======== PROVIDED RECORDS
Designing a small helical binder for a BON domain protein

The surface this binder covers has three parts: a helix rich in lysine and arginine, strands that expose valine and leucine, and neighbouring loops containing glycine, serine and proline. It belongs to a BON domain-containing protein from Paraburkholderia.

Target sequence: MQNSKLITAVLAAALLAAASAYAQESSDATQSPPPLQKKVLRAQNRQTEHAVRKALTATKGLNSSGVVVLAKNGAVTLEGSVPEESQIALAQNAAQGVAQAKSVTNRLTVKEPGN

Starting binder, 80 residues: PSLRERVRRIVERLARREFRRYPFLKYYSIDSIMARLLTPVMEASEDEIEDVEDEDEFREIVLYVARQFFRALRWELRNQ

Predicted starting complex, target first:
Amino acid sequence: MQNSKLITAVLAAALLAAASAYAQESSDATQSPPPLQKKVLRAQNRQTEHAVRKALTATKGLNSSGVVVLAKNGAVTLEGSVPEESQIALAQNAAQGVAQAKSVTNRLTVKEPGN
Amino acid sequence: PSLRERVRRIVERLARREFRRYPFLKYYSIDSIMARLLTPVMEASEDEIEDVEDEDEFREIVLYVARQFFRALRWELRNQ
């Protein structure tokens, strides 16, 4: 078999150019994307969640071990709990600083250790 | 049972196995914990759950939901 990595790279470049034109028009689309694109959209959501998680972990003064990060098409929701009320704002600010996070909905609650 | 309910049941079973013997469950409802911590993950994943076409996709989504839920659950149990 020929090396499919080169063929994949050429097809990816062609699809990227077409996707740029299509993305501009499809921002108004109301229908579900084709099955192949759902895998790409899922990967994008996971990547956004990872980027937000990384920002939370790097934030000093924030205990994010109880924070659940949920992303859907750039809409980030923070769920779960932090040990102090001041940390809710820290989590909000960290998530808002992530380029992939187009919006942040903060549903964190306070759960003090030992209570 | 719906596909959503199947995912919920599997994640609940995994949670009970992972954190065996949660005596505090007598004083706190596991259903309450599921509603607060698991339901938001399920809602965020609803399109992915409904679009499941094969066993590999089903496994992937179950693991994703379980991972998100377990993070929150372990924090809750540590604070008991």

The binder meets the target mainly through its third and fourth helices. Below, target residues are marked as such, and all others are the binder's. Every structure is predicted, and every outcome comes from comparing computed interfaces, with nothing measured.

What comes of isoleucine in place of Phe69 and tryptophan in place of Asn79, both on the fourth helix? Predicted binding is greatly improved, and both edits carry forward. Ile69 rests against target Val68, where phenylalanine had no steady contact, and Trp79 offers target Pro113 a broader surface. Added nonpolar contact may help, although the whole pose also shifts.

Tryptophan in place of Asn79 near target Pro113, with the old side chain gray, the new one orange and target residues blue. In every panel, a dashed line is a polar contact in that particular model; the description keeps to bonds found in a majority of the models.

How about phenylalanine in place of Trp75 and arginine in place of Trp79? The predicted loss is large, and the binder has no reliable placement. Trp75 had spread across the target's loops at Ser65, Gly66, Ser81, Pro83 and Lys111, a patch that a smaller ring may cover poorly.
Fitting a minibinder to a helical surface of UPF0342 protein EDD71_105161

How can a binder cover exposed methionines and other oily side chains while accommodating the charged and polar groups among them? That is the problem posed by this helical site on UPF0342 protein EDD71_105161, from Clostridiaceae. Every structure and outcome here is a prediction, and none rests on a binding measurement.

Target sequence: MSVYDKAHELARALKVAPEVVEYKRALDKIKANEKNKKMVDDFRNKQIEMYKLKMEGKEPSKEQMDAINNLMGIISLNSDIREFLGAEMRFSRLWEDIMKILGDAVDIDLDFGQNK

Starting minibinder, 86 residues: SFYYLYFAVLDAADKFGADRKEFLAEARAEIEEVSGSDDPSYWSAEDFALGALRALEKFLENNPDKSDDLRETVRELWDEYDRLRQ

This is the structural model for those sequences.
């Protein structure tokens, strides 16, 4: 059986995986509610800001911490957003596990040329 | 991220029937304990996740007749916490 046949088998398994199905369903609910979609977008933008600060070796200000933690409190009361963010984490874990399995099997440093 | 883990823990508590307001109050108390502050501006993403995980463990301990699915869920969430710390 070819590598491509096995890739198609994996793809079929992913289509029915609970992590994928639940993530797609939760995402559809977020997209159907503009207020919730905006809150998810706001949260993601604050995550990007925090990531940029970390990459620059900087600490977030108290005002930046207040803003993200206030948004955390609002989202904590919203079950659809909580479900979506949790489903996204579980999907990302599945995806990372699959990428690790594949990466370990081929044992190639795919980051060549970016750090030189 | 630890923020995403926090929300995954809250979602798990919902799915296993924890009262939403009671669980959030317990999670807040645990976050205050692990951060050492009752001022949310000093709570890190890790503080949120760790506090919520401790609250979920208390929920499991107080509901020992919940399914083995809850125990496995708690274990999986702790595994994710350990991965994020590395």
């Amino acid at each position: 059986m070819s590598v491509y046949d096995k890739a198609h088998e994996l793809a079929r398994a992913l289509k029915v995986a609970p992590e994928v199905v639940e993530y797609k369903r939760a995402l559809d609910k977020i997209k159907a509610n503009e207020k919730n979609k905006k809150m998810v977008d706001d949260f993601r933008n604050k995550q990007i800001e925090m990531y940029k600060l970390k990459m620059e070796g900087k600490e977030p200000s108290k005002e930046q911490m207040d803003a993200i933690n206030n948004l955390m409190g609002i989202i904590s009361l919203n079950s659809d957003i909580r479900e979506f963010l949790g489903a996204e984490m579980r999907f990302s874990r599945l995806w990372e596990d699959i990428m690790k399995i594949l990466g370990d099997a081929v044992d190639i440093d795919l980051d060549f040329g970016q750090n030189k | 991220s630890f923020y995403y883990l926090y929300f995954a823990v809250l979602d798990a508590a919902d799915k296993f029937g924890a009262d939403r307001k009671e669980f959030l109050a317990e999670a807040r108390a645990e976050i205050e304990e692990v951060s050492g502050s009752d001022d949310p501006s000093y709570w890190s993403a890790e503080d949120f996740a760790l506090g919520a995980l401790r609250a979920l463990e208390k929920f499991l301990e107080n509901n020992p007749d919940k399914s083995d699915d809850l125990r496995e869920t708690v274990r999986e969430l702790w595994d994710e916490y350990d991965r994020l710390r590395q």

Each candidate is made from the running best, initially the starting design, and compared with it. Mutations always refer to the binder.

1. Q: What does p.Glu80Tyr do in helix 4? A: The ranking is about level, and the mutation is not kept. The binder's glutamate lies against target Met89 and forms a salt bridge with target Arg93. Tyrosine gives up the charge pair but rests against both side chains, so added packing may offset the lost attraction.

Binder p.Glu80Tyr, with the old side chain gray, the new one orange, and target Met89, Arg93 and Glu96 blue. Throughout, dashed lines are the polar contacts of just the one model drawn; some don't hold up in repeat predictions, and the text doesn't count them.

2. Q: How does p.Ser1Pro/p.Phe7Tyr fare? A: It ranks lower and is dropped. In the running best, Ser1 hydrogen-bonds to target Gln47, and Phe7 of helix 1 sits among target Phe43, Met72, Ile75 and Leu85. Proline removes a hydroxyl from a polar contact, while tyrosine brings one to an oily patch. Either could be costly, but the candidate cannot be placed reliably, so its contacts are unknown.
================
◆ DIRECTIONS ◆
Lines after the one containing "16, 4: 078999150019994307969640071990709990600083250790" are left out; every line from the start of the entries through that line is restated word for word.

◆ RESPONSE FOR THIS EXERCISE ◆
Designing a small helical binder for a BON domain protein

The surface this binder covers has three parts: a helix rich in lysine and arginine, strands that expose valine and leucine, and neighbouring loops containing glycine, serine and proline. It belongs to a BON domain-containing protein from Paraburkholderia.

Target sequence: MQNSKLITAVLAAALLAAASAYAQESSDATQSPPPLQKKVLRAQNRQTEHAVRKALTATKGLNSSGVVVLAKNGAVTLEGSVPEESQIALAQNAAQGVAQAKSVTNRLTVKEPGN

Starting binder, 80 residues: PSLRERVRRIVERLARREFRRYPFLKYYSIDSIMARLLTPVMEASEDEIEDVEDEDEFREIVLYVARQFFRALRWELRNQ

Predicted starting complex, target first:
Amino acid sequence: MQNSKLITAVLAAALLAAASAYAQESSDATQSPPPLQKKVLRAQNRQTEHAVRKALTATKGLNSSGVVVLAKNGAVTLEGSVPEESQIALAQNAAQGVAQAKSVTNRLTVKEPGN
Amino acid sequence: PSLRERVRRIVERLARREFRRYPFLKYYSIDSIMARLLTPVMEASEDEIEDVEDEDEFREIVLYVARQFFRALRWELRNQ
């Protein structure tokens, strides 16, 4: 078999150019994307969640071990709990600083250790 | 049972196995914990759950939901 990595790279470049034109028009689309694109959209959501998680972990003064990060098409929701009320704002600010996070909905609650 | 309910049941079973013997469950409802911590993950994943076409996709989504839920659950149990 020929090396499919080169063929994949050429097809990816062609699809990227077409996707740029299509993305501009499809921002108004109301229908579900084709099955192949759902895998790409899922990967994008996971990547956004990872980027937000990384920002939370790097934030000093924030205990994010109880924070659940949920992303859907750039809409980030923070769920779960932090040990102090001041940390809710820290989590909000960290998530808002992530380029992939187009919006942040903060549903964190306070759960003090030992209570 | 719906596909959503199947995912919920599997994640609940995994949670009970992972954190065996949660005596505090007598004083706190596991259903309450599921509603607060698991339901938001399920809602965020609803399109992915409904679009499941094969066993590999089903496994992937179950693991994703379980991972998100377990993070929150372990924090809750540590604070008991």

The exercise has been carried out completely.